Locate and copy each line in the data that contains the word "lies".
□ □ □ □
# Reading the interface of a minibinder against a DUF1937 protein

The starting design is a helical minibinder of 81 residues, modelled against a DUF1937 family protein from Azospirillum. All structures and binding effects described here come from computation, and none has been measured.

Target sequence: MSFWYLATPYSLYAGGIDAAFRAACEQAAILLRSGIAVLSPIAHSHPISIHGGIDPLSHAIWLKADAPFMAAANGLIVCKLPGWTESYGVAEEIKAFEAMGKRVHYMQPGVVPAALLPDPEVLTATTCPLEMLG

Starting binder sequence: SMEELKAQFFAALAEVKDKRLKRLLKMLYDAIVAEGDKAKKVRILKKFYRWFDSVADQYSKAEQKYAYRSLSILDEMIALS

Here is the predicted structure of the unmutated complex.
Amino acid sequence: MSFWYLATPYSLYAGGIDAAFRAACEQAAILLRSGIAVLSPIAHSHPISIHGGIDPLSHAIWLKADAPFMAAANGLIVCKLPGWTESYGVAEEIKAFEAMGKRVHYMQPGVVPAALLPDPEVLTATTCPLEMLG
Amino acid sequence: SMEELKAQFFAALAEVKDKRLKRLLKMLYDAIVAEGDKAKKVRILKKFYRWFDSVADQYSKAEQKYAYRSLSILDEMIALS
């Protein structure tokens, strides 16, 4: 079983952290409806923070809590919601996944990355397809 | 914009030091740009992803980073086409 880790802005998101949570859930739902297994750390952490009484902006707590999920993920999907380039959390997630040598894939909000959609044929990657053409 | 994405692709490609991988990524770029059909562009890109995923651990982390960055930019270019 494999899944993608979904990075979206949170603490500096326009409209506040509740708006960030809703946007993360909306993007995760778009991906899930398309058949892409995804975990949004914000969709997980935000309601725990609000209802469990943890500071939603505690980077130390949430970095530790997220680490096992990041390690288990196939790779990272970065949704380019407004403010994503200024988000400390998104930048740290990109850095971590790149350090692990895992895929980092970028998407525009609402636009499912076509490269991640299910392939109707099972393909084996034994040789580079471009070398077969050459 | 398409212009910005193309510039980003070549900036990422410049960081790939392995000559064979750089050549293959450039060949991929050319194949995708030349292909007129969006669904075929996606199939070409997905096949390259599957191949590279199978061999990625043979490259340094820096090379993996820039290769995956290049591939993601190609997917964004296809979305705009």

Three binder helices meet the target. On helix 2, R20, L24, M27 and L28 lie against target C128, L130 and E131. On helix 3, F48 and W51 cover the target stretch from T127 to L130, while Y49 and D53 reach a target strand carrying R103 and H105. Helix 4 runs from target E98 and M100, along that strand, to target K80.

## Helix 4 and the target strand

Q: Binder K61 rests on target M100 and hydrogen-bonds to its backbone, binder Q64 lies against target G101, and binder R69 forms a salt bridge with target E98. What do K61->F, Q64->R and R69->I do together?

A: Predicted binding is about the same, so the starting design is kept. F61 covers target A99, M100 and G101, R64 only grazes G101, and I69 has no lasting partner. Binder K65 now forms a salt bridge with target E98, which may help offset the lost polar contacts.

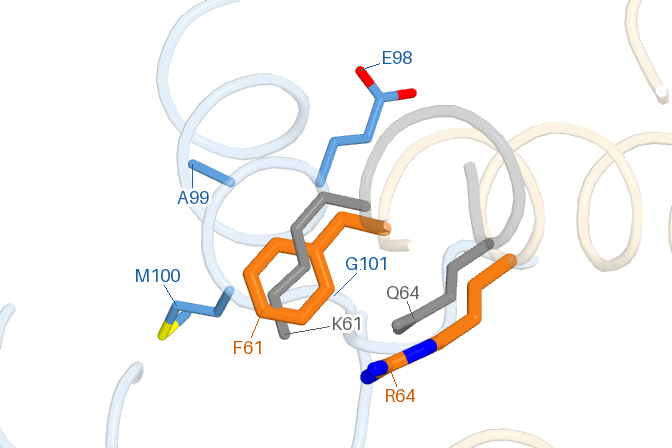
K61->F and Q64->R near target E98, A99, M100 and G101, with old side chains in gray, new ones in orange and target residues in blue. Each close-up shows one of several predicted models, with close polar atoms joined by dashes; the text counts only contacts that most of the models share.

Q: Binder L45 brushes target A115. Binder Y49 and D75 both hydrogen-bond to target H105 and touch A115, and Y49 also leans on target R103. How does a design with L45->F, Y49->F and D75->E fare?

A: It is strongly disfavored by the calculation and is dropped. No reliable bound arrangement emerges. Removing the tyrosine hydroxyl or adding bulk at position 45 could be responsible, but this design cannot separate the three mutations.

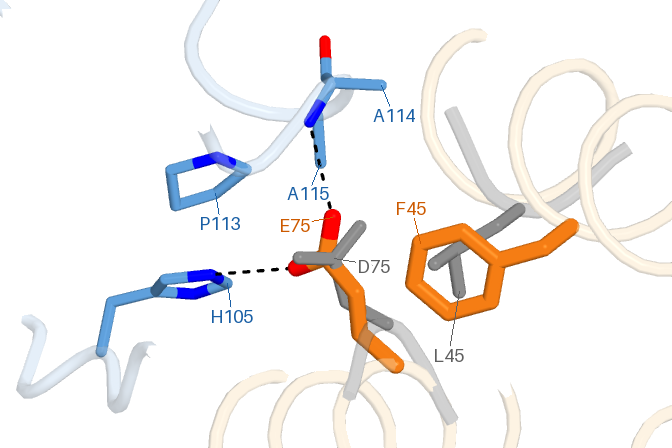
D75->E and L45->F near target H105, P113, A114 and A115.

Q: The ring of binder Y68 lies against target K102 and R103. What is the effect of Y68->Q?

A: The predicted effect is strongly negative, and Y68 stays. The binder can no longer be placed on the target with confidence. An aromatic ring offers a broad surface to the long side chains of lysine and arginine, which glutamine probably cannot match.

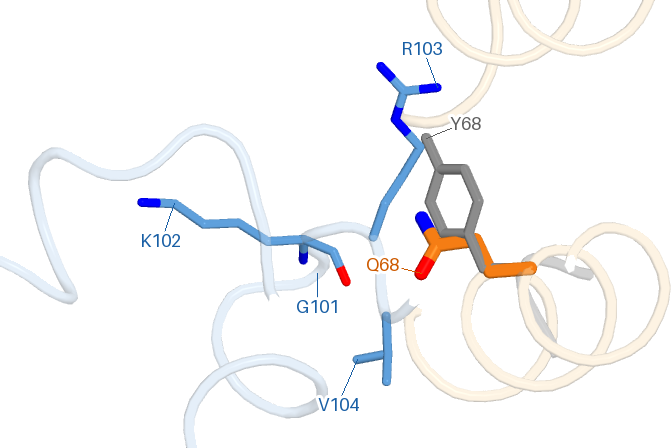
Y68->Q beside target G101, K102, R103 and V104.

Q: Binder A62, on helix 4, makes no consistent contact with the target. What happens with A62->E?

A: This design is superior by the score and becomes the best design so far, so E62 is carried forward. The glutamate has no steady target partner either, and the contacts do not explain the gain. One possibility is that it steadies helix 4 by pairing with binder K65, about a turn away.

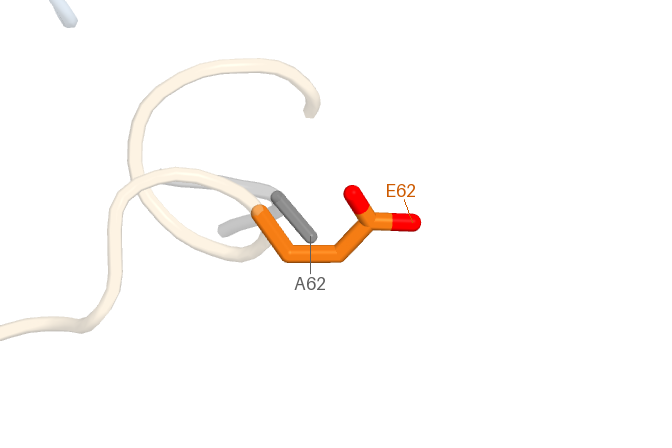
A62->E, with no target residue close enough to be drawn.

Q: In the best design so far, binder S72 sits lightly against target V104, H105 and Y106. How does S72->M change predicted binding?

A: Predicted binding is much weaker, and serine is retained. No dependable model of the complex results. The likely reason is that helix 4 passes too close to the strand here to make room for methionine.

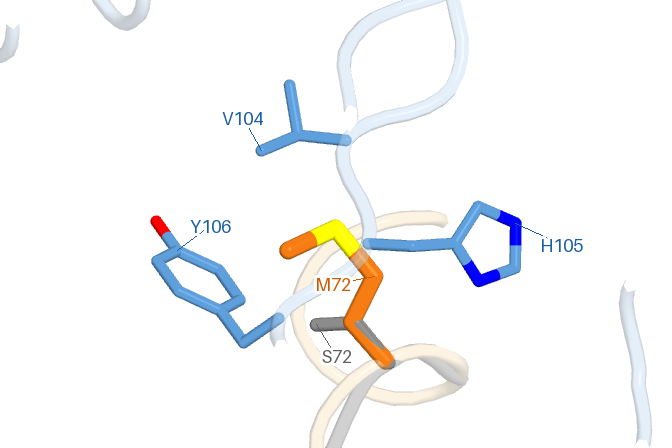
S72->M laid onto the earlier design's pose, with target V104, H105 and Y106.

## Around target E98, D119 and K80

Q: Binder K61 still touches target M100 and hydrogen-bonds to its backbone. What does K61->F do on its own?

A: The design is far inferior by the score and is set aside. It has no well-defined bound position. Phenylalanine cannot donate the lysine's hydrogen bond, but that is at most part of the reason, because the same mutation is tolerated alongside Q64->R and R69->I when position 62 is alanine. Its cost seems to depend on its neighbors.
□ □ □ □
EXPECTED ANSWER:
Q: Binder K61 rests on target M100 and hydrogen-bonds to its backbone, binder Q64 lies against target G101, and binder R69 forms a salt bridge with target E98. What do K61->F, Q64->R and R69->I do together?
Q: The ring of binder Y68 lies against target K102 and R103. What is the effect of Y68->Q?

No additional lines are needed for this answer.